Although sometimes we don’t realize it, we use algorithms in our daily lives. From computers, smartphones to space science, algorithm is an essential tool or combine of tools nowadays.

**What is an algorithm?**

The algorithm is simply a “ recipe ” for performing a task or solving a problem. Computer science uses this tool a lot, in particular in the field of programming.

A very important aspect of algorithms is efficiency. For many problems, it is quite easy to find a procedure that ends up giving the correct answer, but the real difficulty lies in finding an algorithm that finds the answer efficiently.

If the operations of an algorithm run one after the other, it is a sequential algorithm, if they run in parallel, it is a parallel algorithm. If the algorithm exploits tasks running on a network of processors, we speak of a distributed algorithm.

The word “algorithm” comes from the name of the mathematician Al Khuwarizmi (Latinized in the Middle Ages as Algoritmi), who in the 9th century wrote the first systematic work on the solution of linear and quadratic equations.

**Example Algorithm**

Alice and Charles play a game: Alice thinks of a number between 1 and 100 and Charles tries to guess it. Charles can ask for a particular number, and Alice responds if that number is the one she’s thinking or if the number is larger or smaller than she thinks.

Charles can simply ask 1, then 2, then 3, and so on until Alice answers that he is right.

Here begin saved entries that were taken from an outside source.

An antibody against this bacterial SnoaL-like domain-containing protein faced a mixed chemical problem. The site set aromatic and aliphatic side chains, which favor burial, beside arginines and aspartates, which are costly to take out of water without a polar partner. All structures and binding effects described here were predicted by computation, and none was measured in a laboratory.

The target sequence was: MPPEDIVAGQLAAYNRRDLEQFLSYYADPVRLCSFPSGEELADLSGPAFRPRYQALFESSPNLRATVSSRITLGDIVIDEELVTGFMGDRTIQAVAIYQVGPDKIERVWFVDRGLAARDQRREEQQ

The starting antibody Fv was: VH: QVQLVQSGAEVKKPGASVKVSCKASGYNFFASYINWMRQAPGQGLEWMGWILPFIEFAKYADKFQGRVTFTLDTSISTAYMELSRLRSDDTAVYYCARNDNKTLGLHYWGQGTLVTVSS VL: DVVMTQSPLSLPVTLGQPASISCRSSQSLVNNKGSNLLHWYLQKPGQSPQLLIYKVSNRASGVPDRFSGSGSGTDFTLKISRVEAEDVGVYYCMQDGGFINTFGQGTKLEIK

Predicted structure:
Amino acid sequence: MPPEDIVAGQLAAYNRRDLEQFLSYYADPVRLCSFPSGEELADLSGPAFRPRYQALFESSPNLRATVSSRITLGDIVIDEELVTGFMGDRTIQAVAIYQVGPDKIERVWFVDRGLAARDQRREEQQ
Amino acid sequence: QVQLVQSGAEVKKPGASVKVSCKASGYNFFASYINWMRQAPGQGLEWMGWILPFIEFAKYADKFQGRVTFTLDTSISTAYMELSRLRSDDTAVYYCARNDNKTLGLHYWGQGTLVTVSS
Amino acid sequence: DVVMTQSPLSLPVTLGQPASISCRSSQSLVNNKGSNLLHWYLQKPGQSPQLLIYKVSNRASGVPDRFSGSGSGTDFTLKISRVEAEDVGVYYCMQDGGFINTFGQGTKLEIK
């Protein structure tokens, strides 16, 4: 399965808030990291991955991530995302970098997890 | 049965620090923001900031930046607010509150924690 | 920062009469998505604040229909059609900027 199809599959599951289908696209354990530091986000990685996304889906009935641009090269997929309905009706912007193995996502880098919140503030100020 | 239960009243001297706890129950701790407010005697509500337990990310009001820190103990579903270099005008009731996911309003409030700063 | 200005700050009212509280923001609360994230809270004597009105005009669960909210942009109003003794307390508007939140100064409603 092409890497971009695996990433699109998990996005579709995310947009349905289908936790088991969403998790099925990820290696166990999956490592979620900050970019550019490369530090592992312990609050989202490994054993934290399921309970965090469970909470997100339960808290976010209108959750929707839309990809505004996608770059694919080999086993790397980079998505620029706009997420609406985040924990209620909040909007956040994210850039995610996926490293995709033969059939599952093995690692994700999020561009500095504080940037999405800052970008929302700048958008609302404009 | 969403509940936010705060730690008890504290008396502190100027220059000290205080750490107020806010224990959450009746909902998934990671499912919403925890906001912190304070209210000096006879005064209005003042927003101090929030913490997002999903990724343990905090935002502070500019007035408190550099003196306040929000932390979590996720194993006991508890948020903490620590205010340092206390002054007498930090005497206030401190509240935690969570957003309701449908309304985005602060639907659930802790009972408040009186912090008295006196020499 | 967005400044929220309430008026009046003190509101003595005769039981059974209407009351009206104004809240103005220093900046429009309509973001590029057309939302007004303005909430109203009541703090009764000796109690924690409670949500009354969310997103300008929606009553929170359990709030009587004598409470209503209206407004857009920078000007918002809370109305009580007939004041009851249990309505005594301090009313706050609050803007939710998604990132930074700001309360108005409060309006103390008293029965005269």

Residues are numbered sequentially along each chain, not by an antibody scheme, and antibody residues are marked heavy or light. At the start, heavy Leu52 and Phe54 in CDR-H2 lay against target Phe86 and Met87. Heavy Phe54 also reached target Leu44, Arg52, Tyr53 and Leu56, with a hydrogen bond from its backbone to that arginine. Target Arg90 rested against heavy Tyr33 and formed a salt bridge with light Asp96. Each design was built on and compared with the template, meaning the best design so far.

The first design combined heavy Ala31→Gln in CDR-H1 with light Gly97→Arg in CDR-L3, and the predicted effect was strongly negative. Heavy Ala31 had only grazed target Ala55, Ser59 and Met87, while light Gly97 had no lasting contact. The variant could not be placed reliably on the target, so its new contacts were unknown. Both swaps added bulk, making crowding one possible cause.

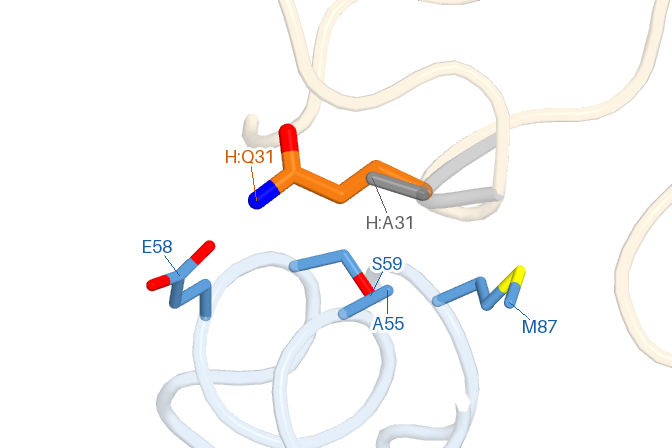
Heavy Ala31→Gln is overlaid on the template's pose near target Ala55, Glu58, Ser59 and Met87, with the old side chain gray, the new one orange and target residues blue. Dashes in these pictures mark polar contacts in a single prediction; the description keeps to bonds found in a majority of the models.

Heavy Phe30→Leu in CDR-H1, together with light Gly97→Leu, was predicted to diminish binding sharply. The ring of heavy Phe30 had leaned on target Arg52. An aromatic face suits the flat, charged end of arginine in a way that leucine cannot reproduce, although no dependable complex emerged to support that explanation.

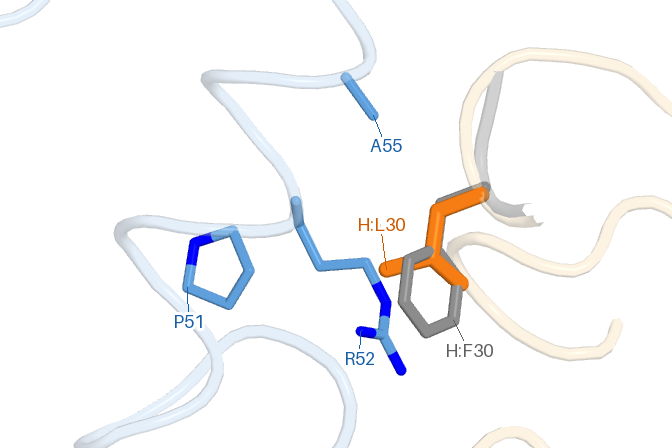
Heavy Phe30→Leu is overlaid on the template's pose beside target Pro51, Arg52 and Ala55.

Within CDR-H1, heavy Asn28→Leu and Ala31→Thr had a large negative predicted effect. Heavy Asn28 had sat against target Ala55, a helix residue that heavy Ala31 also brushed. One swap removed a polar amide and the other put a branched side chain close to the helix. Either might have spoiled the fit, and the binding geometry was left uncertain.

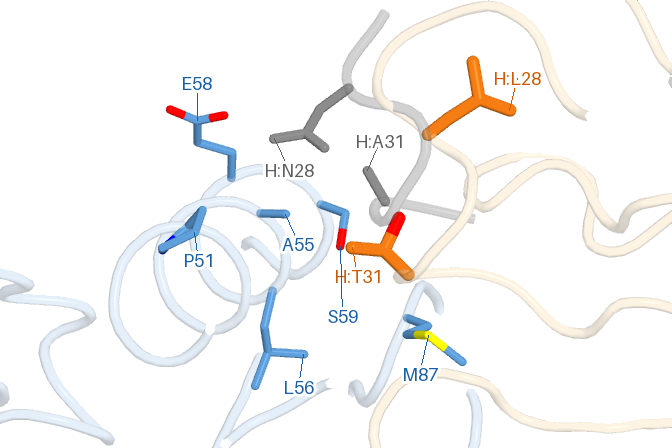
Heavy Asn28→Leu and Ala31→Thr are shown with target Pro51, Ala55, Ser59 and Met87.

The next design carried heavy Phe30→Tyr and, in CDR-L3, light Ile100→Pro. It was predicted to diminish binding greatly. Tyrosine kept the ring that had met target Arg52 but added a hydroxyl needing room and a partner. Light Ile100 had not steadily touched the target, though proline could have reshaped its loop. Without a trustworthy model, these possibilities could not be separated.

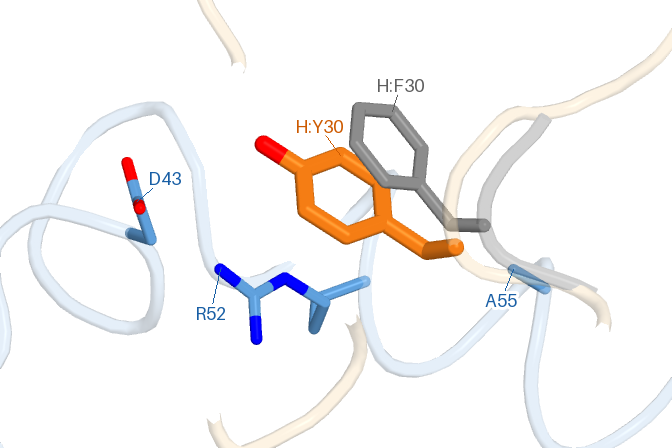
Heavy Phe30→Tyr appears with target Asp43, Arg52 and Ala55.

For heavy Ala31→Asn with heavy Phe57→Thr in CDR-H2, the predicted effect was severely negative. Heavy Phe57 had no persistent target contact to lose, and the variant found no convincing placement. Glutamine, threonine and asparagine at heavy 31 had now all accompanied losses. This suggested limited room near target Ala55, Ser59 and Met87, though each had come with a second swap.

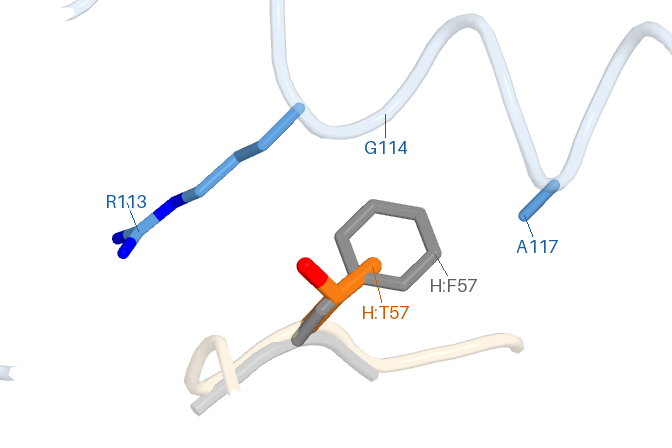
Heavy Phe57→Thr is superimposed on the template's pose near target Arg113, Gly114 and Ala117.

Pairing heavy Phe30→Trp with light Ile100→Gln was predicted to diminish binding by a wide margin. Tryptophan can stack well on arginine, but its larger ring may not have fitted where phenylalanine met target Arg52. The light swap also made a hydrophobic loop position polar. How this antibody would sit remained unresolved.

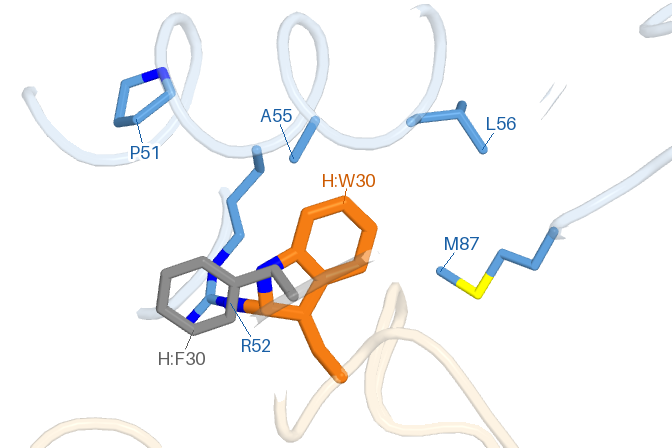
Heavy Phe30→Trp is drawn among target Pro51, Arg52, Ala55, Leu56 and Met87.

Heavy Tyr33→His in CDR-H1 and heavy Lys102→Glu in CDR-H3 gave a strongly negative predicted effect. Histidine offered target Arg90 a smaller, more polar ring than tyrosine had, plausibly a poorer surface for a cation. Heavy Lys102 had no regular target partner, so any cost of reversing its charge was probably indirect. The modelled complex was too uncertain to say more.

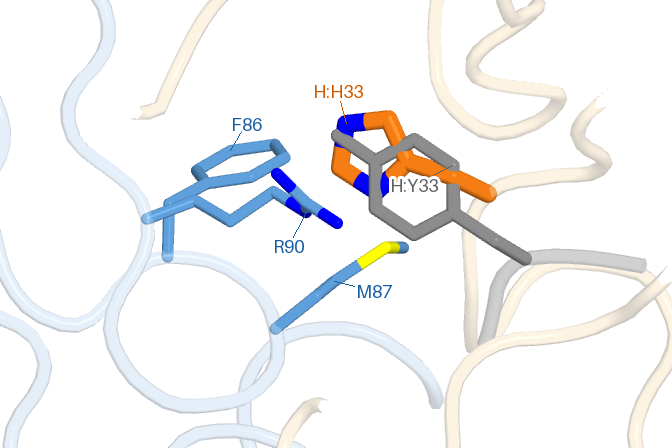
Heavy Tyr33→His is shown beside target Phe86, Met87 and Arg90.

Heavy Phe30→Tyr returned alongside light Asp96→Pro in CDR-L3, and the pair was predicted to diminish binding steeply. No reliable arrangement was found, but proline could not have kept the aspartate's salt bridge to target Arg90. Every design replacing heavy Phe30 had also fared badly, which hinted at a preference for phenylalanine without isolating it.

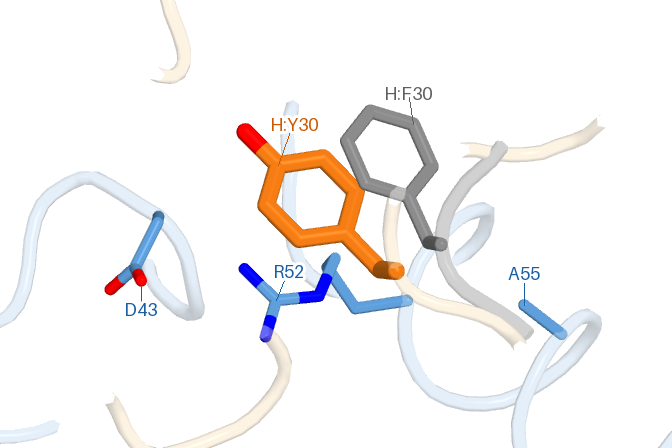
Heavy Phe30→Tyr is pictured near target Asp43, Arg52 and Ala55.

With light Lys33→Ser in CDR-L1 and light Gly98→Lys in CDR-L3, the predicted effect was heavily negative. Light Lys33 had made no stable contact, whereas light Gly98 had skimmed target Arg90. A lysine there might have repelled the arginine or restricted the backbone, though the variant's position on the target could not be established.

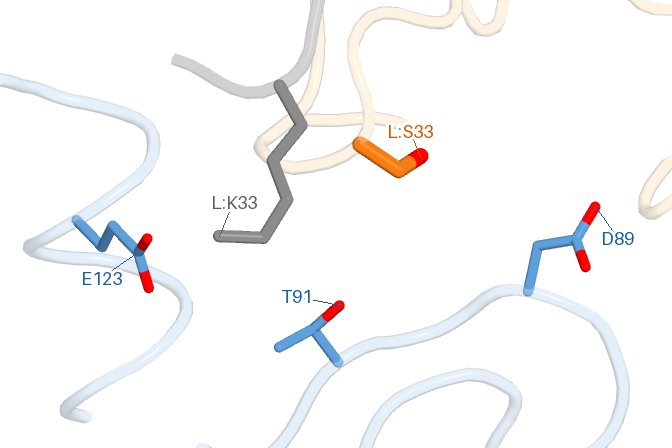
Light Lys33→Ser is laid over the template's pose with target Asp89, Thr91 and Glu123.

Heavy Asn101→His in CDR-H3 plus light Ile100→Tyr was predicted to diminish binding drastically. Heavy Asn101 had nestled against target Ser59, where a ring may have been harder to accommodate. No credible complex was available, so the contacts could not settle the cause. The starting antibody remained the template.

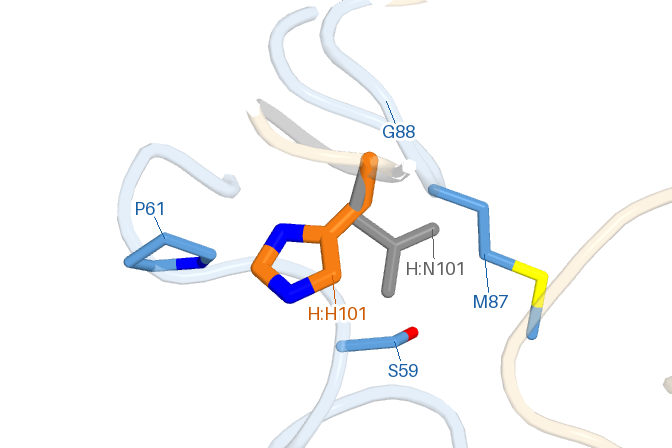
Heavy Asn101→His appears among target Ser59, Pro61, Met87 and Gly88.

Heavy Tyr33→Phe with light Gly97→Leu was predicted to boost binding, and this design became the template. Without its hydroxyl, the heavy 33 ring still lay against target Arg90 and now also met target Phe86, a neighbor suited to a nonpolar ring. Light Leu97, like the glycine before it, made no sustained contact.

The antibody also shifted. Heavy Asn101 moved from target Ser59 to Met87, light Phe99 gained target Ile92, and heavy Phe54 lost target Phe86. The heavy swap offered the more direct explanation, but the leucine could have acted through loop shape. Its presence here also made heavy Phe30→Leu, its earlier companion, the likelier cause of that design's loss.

This algorithm is very simple and always works. But let’s compare it to this other algorithm: Charles starts by proposing the number 50. If he succeeds, the game is over.

On the other hand, if Alice answers that the number is higher, Charles will continue and propose 75. Or, if Alice answers that the number is lower, the next number that Charles suggests is 25. Charles repeats this strategy several times, in each time halving the range of possible numbers, until he unequivocally reaches the number Alice chose.

This second algorithm also finds the answer each time, but is much more efficient. Thus, with the first algorithm, Charles may have to ask up to 100 questions whereas with the second algorithm, whatever number Alice chooses, Charles will ask a maximum of 6 questions. This idea of “halving” is very common in the field of algorithms.

To sum up, algorithmics includes the study of problem solving by implementing sequences of elementary operations according to a defined process leading to a solution.

**Algorithm structures**

The concepts implemented in algorithms, for example according to N. Wirth’s approach for the most widespread languages (Pascal, C, etc.), are few in number, they belong to two classes:

- control structures
- sequences
- conditional
- loops
- data structures
- constants
- variables
- tables
- recursive structures (lists, trees, graphs)

This division is sometimes difficult to perceive for certain languages (Lisp, Prolog, etc.) more based on the notion of recursion where certain control structures are implicit (and therefore seem to disappear).

**Some indications on the efficiency of the algorithms**

Often, the efficiency of an algorithm is only known asymptotically, i.e. for large values of the parameter n. When this parameter is small enough, a higher complexity algorithm may in practice be more efficient.

Thus, to sort an array of 30 rows (this is a small parameter), it is useless to use an advanced algorithm such as Quick Sort (one of the most efficient sorting algorithms on average): most trivial sorting algorithm will be efficient enough.

Between two algorithms whose complexity is identical, we will seek to use the one whose memory occupation is the lowest.

Algorithmic complexity analysis can also be used to assess the memory usage of an algorithm. Finally, the choice of one algorithm over another must be made based on the data that is expected to be provided as input.

Thus, the Quicksort (or rapid sort), when we choose the first element as pivot, behaves in a disastrous way if we apply it to an already sorted list of values. It is therefore not wise to use it if it is expected that the program will receive lists that are already almost sorted as input.

Another parameter to consider is the locality of the algorithm. For example, for a virtual memory system which has little memory (compared to the number of data to be processed), Quick Sort will normally be more efficient than Heap Sort because the former only passes once on each element of memory while the second accesses the memory in a discontinuous way (which increases the risk of swapping).

Finally, there are some algorithms whose complexity is said to be damped.

This means that, for some executions of the algorithm (edge cases), the complexity of the algorithm will be much higher than the average case. Of course, the notion of damped complexity is only used in cases where this reaction is very marginal.